Airbnb is doing a staggering amount of business. Consider the fact that in 2012 they will surpass Hilton in the number of rooms that they have booked. Their revenues for 2012 are estimated to be $180 million. They are currently in the process of raising financing. It is expected to be roughly $100 million with a $2 billion to $3 billion valuation. There are rumors that Peter Thiel, who became famous as the initial outside investor in Facebook, will be in charge of this deal.

Box

This company has developed a cloud-based platform that is designed to allow users to work together on various projects. They have already become a chief competitor of Microsoft’s SharePoint franchise.

In 2012, Box made the announcement that their enterprise sales increased by 200% over the previous year. However, they did not disclose the exact figures. Intel and Proctor & Gamble are both clients of Box. IPO investors seem to be drawn to cloud operators that show steady growth.

SugarCRM

They create customer relationship management (CRM) software. They have developed a business model that has come to be known as the freemium approach.
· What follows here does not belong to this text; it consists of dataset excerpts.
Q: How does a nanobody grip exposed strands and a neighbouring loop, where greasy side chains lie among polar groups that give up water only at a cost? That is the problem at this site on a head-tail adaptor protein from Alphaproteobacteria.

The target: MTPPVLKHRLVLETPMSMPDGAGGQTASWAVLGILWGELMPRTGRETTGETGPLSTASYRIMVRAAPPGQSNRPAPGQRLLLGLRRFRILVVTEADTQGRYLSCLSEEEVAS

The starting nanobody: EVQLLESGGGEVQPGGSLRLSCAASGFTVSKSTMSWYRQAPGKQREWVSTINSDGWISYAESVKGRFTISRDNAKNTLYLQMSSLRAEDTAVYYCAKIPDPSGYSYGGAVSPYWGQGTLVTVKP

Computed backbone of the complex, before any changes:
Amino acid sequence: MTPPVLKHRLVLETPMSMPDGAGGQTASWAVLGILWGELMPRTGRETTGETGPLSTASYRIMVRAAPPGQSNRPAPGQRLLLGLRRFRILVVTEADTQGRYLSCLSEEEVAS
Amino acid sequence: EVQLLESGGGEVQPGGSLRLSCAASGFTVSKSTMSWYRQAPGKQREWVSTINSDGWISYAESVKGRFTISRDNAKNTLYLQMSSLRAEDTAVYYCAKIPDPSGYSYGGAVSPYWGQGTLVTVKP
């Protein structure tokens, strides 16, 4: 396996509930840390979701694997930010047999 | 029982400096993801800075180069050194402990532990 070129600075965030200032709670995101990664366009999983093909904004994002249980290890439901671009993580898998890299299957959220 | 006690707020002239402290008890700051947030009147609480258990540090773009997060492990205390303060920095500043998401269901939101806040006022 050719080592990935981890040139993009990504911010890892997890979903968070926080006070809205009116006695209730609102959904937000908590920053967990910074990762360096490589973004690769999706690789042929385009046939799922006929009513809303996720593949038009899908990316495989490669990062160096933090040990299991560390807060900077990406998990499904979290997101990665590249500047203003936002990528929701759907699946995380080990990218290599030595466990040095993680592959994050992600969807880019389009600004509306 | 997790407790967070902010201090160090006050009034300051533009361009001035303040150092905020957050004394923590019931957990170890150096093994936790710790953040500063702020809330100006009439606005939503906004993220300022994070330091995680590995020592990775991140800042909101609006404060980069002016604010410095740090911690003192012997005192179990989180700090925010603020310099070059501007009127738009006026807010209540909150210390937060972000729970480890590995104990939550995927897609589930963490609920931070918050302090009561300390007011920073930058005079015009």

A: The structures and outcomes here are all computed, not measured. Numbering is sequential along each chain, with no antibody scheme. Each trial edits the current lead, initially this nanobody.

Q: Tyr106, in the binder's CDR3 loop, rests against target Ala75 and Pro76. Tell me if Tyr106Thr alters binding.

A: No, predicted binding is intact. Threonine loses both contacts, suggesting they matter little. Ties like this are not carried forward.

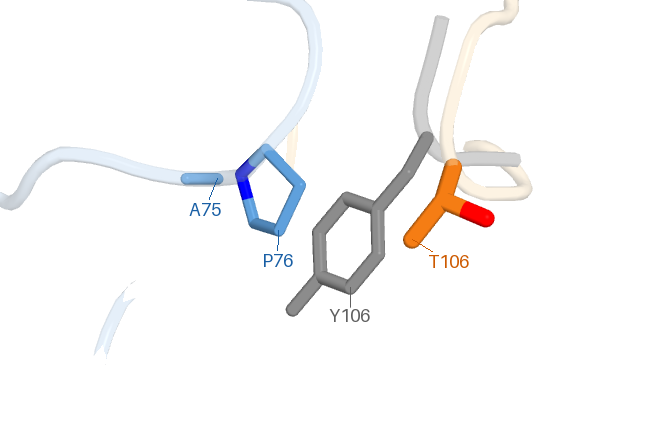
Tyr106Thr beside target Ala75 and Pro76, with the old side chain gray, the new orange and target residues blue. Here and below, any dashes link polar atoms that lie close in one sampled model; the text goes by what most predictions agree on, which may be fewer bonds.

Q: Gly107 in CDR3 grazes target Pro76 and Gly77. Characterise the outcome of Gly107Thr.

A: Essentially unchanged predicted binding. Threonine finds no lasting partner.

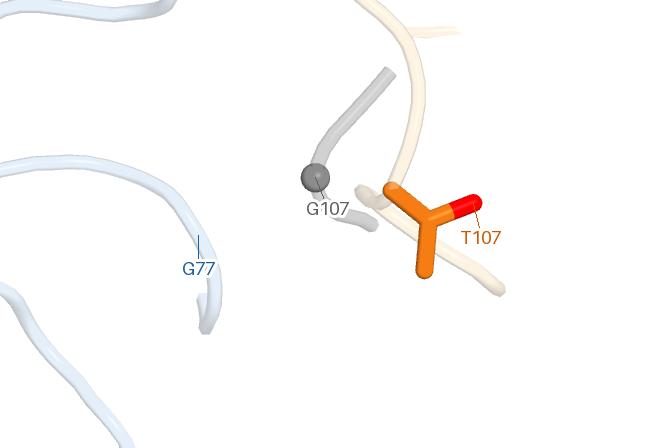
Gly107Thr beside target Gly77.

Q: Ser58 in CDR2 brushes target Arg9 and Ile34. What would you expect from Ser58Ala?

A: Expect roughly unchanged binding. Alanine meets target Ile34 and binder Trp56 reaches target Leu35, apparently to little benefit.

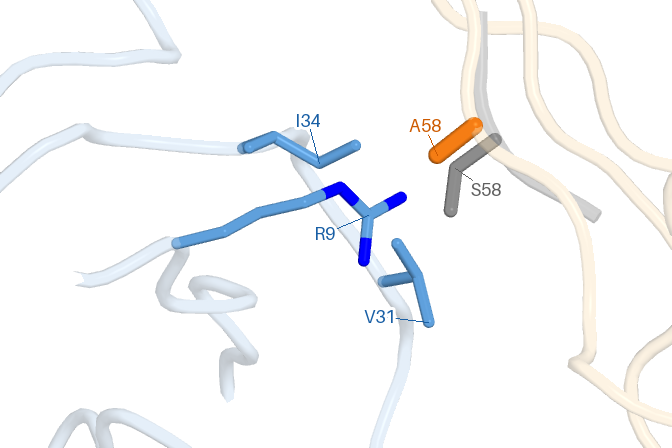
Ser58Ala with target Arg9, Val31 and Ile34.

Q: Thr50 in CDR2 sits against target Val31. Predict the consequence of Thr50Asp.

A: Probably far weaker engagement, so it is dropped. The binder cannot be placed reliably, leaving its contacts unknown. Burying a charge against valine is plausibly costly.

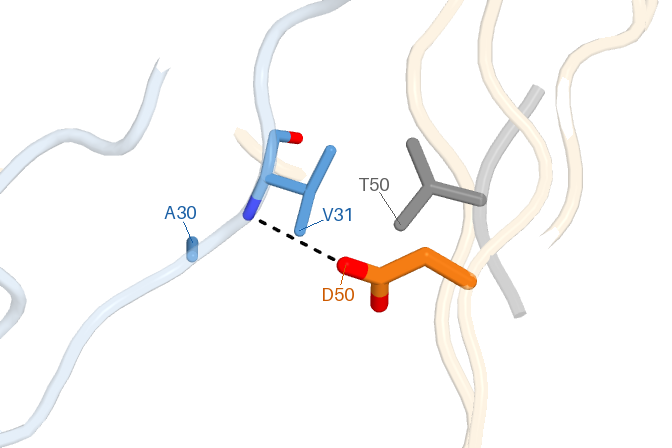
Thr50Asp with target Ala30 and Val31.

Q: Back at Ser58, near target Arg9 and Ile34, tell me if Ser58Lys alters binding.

This allows users to obtain a free workable version of SugarCRM. If they choose, the user can then convert to a version that has additional features. This is known as the premium version.

In the third quarter of 2012, their revenues experienced a 45% gain. They currently boast more than 6,000 paying customers. Coca-Cola and Men’s Warehouse are two of their clients.

Zendesk

This company was founded in 2007. Located in Copenhagen, Denmark, they provide a cloud-based help desk system. Their location has done nothing to hinder their success. They currently have more than 20,000 customers. Disney, Sony Music and Adobe are among some of their bigger clients. The revenues for Zendesk are projected to be $30 million in 2012 and as much as $70 million in 2013.

Go Pro

This company has created a niche by combining photography and filming with the exciting and dangerous world of extreme sports. They sell durable, light and small cameras that are designed to stand up to the brutal conditions of mountain biking, surfing, snowboarding, skiing and many other activities for the adrenaline junkie.

There are no other companies that are publicly traded currently offering cameras that are positioned so uniquely, with a quality that is this superb, at a reasonable price. Sales in 2011 reached $250 million. They are dominating this particular niche with no other major competition in sight.

Space Exploration Technologies (SpaceX)

Elon Musk could potentially have a third company he is involved in go public in three years. In 2010, the electric-car company he co-founded in 2003, went public. It is called Tesla Motors. The stock has doubled in value over the past two years.

SolarCity, another Musk venture, went public in 2012. Shares for the company increased by almost 50% on the initial day of trading.

SpaceX is a private contractor that specializes in the transportation of cargo into space. They have already locked in over $4 billion in contracts through 2017. After a supply run to the International Space Station was successful in May of 1012, they were given another $1.6 billion contract. After SpaceX secured a $900 million US Air Force contract, they got the attention of competitors such as Boeing and Lockheed Martin.

These companies only scratch the surface of the exciting IPOs that will be available in 2013. Many different industries are seeing companies spring up and quickly start dominating the marketplace. In the weeks ahead, it is likely that more potential 2013 IPOs will be announced. It is a great time to be a savvy investor.